Ende November fand in Hannover  die  Armutskonferenz Niedersachsen statt, dort wurden neben schönen Reden auch Fakten genannt und Forderungen formuliert. In seiner Begrüßungsrede fand der Vorsitzende des SoVD, Herr Bauer, deutliche Worte: „Wer die wachsende Gefahr der Altersarmut jetzt noch unterschützt, handelt grob fahrlässig.“

Wer sich an den Alten nicht versündigen will, wer den Mitbürgerinnen und Mitbürgern, welche in den nächsten 10 Jahren in Rente gehen noch eine Perspektive geben will und wer unseren Kindern und Enkelkindern  überhaupt noch eine Chance auf Alterssicherung einräumt,

DER  muss jetzt schnell handeln, unbedingt notwendig sind:

 - Ein Hilfspaket Rente für all diejenigen, die bereits Rentner sind, oder demnächst in Rente gehen.

und

- Ein neues, besseres und bereits bewährtes Rentensystem für unsere Kinder und Enkelkinder.
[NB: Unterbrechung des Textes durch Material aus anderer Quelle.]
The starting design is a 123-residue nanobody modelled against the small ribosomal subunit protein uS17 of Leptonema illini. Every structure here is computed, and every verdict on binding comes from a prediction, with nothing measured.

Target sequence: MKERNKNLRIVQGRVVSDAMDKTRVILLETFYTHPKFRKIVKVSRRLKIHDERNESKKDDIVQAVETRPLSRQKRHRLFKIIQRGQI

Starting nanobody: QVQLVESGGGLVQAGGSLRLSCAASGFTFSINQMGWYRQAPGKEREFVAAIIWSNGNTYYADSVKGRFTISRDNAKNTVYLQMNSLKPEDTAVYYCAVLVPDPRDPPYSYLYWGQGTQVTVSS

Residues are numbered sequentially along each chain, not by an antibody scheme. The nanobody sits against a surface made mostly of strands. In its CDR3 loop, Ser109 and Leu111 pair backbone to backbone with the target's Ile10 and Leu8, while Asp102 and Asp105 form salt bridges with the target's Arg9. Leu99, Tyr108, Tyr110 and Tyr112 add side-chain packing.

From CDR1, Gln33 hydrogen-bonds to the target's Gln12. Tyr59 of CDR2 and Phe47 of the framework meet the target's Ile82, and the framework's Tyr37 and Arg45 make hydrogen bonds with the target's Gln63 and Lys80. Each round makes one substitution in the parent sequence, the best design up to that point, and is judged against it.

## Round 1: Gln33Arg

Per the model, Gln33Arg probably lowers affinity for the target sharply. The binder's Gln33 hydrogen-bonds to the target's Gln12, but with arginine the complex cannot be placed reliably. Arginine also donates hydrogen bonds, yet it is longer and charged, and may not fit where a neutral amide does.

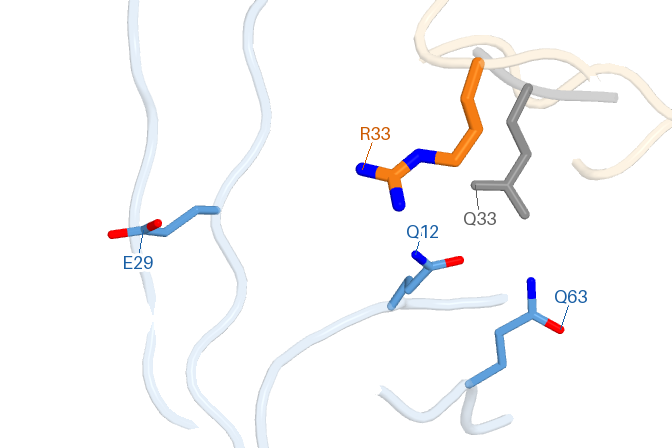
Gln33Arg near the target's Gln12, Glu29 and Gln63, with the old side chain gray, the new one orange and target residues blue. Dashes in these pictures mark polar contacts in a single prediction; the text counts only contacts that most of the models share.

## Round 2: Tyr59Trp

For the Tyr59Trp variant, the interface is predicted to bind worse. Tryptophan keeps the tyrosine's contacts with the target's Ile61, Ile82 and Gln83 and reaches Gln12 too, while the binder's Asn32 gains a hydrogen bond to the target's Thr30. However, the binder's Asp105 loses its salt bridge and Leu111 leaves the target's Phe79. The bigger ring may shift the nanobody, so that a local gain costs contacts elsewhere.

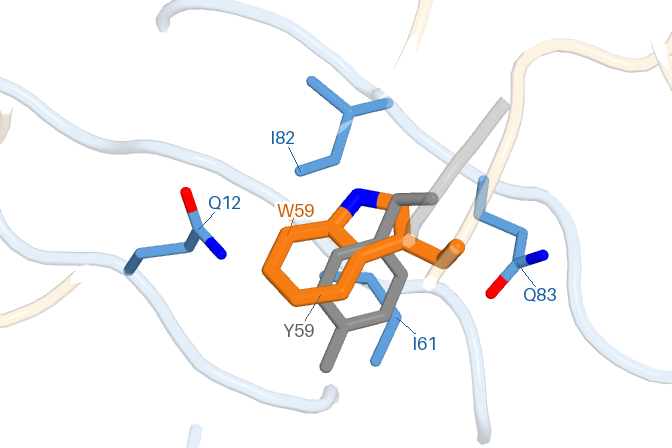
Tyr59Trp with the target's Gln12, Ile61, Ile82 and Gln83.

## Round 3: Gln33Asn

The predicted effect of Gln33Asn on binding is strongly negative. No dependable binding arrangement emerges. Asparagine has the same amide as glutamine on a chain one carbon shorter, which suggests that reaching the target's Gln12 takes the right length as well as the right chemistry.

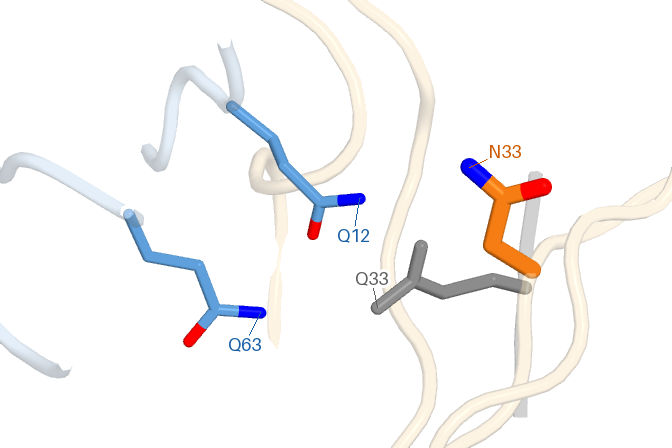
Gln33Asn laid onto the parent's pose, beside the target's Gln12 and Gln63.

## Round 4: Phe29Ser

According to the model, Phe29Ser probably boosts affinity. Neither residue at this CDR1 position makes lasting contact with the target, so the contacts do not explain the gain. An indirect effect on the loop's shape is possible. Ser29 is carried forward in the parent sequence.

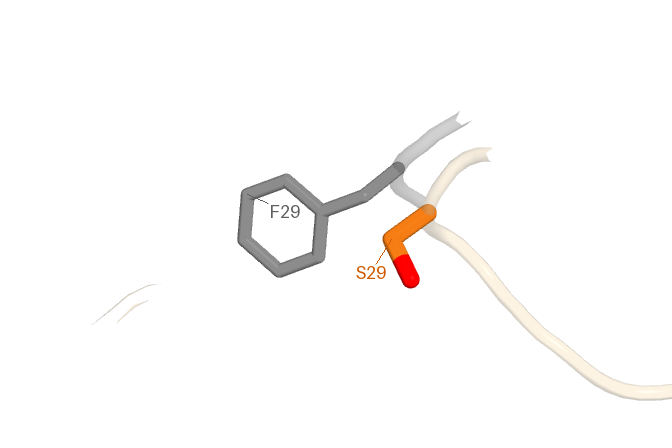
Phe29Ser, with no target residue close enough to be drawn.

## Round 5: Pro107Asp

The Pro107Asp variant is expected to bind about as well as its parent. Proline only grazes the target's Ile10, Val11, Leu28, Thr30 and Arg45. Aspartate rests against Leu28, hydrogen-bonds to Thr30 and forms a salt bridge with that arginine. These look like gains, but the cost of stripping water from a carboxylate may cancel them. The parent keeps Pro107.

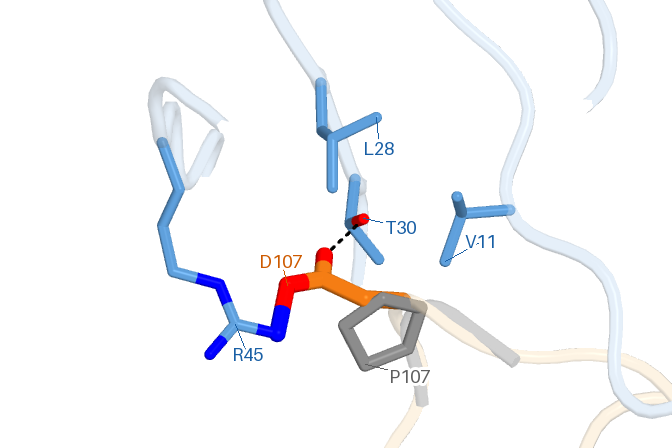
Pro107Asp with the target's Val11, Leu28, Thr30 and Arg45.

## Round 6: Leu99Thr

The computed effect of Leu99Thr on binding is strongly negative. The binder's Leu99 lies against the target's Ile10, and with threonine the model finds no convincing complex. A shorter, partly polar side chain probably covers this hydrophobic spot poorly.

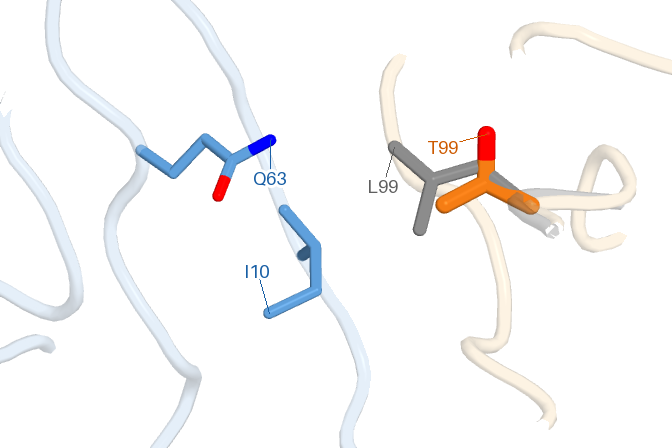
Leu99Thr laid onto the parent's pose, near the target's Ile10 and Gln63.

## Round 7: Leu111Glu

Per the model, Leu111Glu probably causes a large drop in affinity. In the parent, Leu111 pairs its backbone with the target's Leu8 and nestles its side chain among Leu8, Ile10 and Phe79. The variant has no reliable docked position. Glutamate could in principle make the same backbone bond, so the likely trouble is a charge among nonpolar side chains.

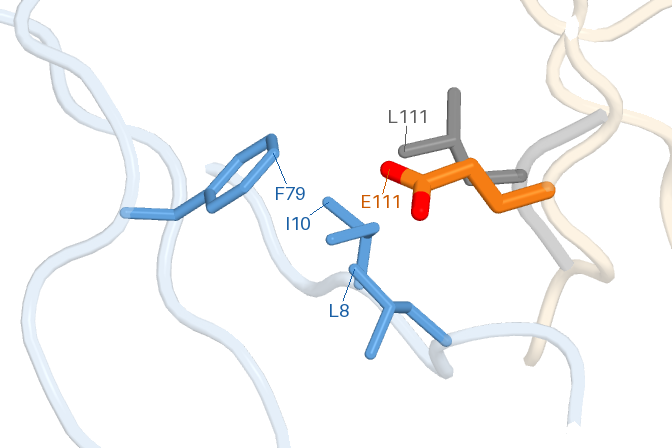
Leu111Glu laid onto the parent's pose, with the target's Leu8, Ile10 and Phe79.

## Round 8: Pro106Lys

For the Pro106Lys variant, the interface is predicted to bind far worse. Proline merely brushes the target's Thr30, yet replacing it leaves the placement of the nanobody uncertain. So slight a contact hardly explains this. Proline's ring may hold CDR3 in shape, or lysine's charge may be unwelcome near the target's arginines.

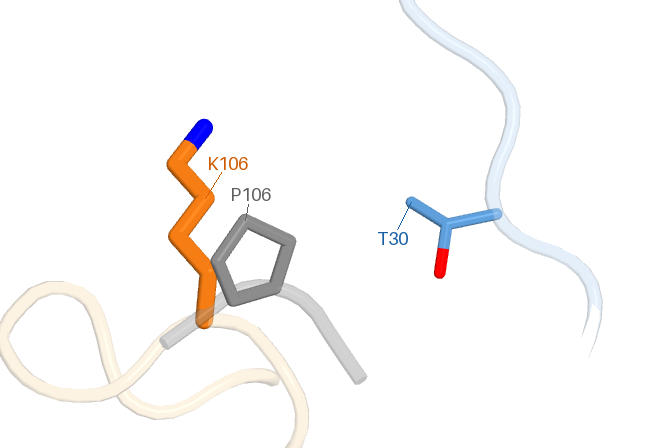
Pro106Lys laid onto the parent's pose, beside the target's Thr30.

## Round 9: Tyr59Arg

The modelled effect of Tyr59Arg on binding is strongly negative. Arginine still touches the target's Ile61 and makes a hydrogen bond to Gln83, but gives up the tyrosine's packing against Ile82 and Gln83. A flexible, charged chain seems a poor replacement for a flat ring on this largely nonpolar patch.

Beides ist machbar und finanzierbar, wenn die Regierungen es nur wollten.

Hier ein paar erschreckende Zahlen, die jeder leicht nachlesen kann:

Die Zahlen in Deutschland:

Empfänger von Grundsicherung:          
2004:  450.000  Personen
2014:  950.000  Personen (+ ca. 111%)

Davon älter als 65 Jahre: 
2004: 260.000  Personen
2013:  455.000  Personen
2014:  490.000  Personen

Steigerungswert  2004 bis 2014 ca. 88%!

Weitere Betrachtungen am Beispiel Niedersachsen:

Empfänger von Grundsicherung:          
2004:     56.000 Personen
2014:  101.000  Personen (+ ca. 80%)

Davon älter als 65 Jahre: 
2004:  29.000  Personen
2014:  56.000  Personen (+ ca. 73%)

Das heißt,  allein in Niedersachsen ist die Anzahl der Empfänger von Grundsicherung in den letzten 10 Jahren um über 88% gestiegen.

Sie persönlich kennen keinen dieser Mitmenschen? Na klar, viele schämen sich, sind kaum zu sehen, wie auch? Sie können es sich nicht leisten im Sommer im Straßenkaffee zu sitzen oder jetzt über einen Weihnachtsmarkt zu bummeln!

Seit nun fast 30 Jahren fordern die Grauen Panther eine Mindestrente, die sich am Minimumniveau der Beamtenpensionen orientieren sollte.  Wir Grauen Panther  wollen uns hier nicht rühmen, wir hätten die Altersarmut, in heutigem und zukünftig drohenden Ausmaß vorher gesehen, aber vor den Folgen falscher Sozial- und Rentenpolitik gewarnt, das haben wir schon lange!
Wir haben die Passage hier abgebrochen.